=== Your objective ===
Pictures excluded, output the lines of the data below between the one holding "Y54Q replaces a" and the one holding "F57K is shown", inclusive, exactly as they stand.

=== Exercise data ===

>>>>

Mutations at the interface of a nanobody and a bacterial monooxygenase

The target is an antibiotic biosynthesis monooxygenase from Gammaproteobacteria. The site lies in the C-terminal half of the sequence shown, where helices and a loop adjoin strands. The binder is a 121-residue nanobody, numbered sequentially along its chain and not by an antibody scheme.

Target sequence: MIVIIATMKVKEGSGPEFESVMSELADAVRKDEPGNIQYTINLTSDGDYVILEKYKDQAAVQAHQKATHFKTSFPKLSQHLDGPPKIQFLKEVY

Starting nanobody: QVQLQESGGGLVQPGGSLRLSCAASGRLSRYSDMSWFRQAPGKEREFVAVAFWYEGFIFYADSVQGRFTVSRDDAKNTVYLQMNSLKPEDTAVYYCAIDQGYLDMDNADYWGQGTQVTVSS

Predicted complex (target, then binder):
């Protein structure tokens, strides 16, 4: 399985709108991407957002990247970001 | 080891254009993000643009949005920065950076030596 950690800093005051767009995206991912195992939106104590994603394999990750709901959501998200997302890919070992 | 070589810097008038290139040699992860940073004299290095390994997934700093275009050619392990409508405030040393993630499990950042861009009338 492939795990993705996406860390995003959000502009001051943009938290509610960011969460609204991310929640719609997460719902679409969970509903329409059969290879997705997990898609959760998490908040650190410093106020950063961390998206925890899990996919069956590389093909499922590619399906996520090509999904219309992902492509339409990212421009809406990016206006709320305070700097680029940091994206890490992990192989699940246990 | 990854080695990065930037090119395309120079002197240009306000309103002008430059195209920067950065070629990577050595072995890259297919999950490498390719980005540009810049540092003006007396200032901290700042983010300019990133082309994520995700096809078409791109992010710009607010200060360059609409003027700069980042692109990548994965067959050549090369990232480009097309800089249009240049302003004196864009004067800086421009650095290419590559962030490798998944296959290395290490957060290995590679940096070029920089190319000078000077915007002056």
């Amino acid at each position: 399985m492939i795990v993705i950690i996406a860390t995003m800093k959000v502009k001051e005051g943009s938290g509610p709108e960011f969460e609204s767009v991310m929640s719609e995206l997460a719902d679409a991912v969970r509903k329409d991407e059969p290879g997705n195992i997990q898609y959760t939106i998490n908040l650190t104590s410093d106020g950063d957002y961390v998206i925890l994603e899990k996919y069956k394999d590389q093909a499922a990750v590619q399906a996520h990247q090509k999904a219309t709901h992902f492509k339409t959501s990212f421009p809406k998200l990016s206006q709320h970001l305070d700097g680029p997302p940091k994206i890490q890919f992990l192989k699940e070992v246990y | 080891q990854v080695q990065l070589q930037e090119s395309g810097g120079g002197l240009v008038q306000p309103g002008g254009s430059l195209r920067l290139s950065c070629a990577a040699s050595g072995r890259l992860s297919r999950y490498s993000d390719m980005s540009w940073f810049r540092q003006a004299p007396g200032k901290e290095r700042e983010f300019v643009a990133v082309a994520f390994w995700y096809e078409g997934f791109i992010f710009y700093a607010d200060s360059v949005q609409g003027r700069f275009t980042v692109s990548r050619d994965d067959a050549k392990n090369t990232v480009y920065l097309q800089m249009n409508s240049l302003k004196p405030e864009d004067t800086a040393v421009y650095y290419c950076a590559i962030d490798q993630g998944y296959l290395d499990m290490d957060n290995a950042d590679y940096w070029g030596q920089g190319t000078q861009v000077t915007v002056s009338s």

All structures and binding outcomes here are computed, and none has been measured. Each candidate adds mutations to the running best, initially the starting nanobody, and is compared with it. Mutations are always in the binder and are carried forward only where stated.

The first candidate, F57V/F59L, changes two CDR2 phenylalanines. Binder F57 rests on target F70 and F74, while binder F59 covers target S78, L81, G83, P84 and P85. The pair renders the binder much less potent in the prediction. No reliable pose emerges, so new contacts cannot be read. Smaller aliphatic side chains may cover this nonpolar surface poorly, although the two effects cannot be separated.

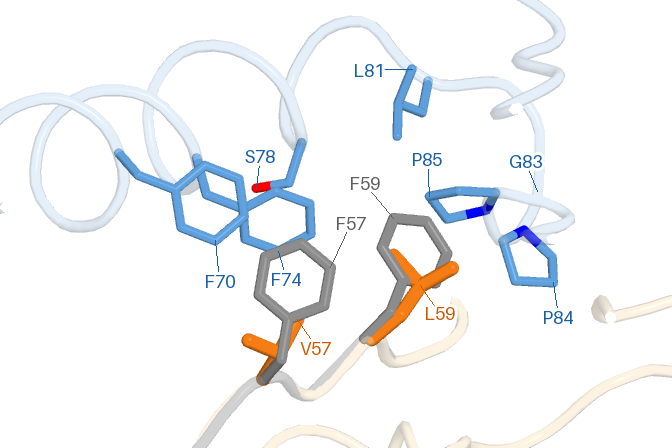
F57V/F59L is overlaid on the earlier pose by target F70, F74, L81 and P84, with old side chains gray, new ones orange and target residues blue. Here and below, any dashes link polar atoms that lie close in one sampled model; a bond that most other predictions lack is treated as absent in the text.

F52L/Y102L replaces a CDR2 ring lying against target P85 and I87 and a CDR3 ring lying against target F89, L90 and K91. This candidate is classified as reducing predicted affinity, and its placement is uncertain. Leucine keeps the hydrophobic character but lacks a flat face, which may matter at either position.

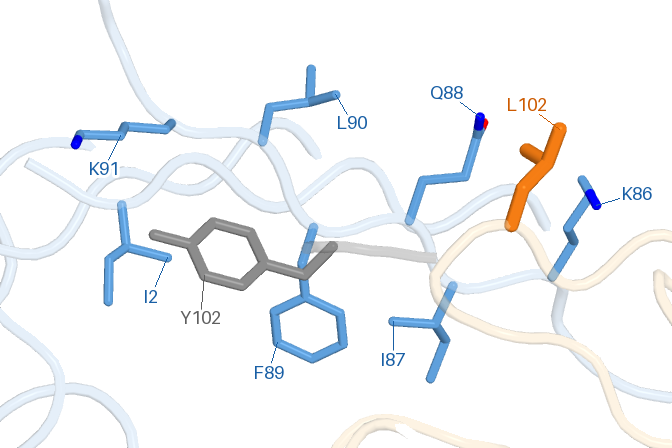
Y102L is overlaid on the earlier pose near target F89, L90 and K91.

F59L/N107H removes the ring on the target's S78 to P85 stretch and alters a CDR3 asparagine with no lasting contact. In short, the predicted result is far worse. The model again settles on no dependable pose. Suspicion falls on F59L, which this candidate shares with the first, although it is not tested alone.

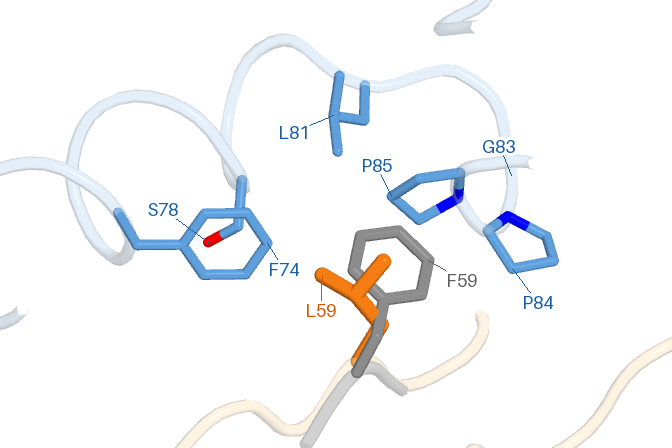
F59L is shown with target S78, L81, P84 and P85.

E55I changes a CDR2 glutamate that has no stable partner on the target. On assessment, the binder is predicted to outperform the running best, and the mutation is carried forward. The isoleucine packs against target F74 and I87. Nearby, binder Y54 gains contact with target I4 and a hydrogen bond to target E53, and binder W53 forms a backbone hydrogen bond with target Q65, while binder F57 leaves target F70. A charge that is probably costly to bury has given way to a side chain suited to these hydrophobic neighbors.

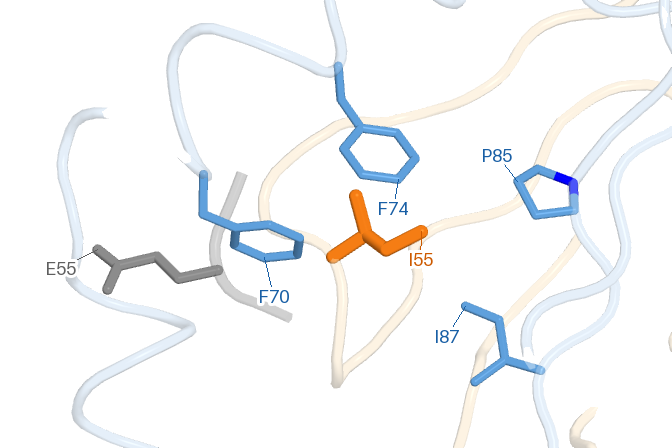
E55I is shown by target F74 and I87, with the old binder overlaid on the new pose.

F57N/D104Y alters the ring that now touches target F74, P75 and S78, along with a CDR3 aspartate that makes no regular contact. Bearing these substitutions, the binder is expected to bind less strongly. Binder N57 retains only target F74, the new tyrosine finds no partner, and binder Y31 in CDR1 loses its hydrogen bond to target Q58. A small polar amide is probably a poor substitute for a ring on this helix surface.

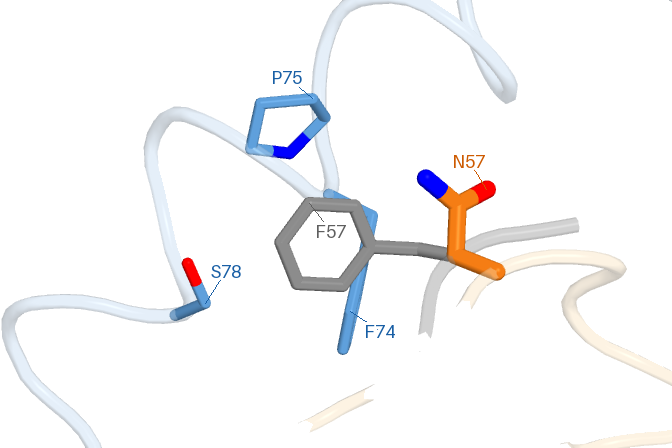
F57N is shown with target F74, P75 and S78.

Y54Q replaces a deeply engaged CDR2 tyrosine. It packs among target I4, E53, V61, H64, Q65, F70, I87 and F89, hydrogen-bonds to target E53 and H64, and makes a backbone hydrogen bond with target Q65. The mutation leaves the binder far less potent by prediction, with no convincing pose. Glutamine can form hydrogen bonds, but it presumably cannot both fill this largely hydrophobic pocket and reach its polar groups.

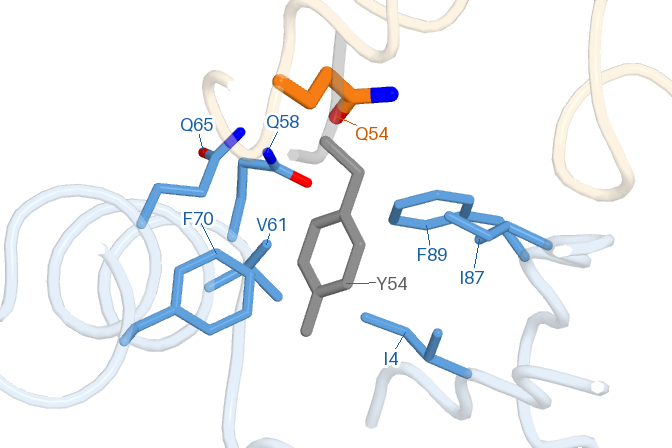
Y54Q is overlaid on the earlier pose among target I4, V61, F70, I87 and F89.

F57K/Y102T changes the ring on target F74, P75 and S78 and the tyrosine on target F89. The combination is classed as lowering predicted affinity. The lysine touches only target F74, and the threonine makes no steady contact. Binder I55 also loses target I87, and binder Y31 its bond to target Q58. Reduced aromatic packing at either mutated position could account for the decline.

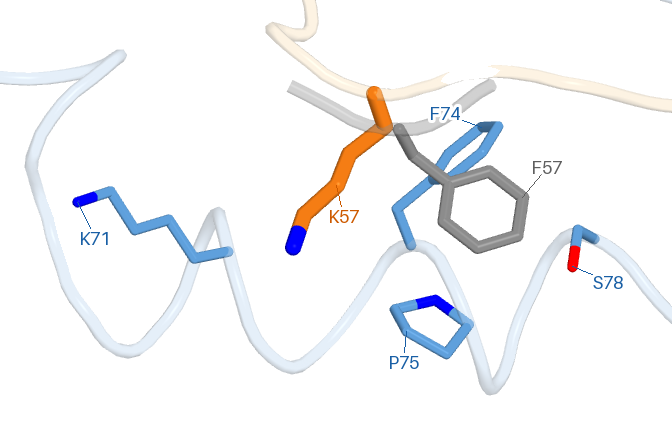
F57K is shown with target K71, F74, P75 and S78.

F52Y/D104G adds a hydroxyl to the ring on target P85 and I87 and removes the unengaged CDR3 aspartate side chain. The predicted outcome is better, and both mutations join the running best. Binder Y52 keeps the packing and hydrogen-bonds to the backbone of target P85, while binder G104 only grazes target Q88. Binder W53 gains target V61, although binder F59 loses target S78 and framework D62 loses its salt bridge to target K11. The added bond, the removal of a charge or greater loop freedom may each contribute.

<<<<

=== Answer for the task ===
Y54Q replaces a deeply engaged CDR2 tyrosine. It packs among target I4, E53, V61, H64, Q65, F70, I87 and F89, hydrogen-bonds to target E53 and H64, and makes a backbone hydrogen bond with target Q65. The mutation leaves the binder far less potent by prediction, with no convincing pose. Glutamine can form hydrogen bonds, but it presumably cannot both fill this largely hydrophobic pocket and reach its polar groups.

Y54Q is overlaid on the earlier pose among target I4, V61, F70, I87 and F89.

F57K/Y102T changes the ring on target F74, P75 and S78 and the tyrosine on target F89. The combination is classed as lowering predicted affinity. The lysine touches only target F74, and the threonine makes no steady contact. Binder I55 also loses target I87, and binder Y31 its bond to target Q58. Reduced aromatic packing at either mutated position could account for the decline.

F57K is shown with target K71, F74, P75 and S78.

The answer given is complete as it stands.